╔══
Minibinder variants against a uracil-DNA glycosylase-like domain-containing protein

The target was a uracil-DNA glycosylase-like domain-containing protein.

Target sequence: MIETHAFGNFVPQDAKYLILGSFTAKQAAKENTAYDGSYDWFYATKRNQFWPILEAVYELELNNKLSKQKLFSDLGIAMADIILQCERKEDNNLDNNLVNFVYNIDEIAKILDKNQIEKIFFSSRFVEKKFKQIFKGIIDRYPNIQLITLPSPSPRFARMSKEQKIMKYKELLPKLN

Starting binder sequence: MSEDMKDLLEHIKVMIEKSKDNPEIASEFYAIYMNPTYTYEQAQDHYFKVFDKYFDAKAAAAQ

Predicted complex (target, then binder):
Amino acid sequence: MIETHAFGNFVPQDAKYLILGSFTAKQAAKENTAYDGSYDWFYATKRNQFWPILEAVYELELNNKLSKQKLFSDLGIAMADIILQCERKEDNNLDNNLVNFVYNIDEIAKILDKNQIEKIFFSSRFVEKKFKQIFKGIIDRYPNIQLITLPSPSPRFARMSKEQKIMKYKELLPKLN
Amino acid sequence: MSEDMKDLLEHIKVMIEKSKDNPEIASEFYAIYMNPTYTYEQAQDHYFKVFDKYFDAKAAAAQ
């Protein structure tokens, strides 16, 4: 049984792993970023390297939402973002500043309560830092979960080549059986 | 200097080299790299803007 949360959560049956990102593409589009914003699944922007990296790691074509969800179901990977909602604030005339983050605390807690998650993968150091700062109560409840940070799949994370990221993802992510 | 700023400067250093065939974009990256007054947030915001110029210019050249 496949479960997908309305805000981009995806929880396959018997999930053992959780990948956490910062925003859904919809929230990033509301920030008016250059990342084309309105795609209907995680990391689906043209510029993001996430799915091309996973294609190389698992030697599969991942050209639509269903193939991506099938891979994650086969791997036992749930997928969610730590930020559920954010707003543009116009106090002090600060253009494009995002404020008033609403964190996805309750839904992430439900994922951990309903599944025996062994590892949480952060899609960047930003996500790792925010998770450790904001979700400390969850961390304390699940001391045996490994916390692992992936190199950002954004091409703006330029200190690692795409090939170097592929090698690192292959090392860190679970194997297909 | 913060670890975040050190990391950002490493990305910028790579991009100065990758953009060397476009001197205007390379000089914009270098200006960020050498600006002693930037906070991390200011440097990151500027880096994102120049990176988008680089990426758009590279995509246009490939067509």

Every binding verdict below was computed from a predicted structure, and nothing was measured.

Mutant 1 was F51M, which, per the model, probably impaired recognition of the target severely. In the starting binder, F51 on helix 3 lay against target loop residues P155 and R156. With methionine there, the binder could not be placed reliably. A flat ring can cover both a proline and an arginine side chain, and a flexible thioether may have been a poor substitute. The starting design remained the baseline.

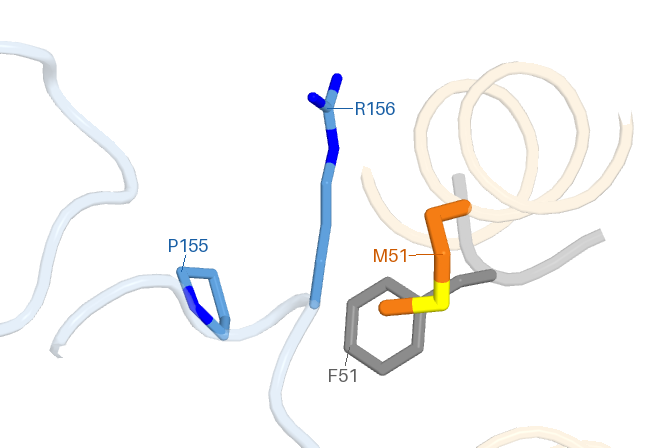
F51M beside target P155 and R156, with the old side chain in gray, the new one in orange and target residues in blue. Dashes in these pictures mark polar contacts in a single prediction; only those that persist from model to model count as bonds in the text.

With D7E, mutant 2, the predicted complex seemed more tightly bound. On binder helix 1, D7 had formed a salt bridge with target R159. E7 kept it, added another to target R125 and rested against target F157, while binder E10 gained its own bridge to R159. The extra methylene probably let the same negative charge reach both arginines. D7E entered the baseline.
╚══
#### WORK INSTRUCTION
Only a number is expected here: the count of lines in the listing that hold the string "chain".

#### RESULT FOR THIS EXERCISE
2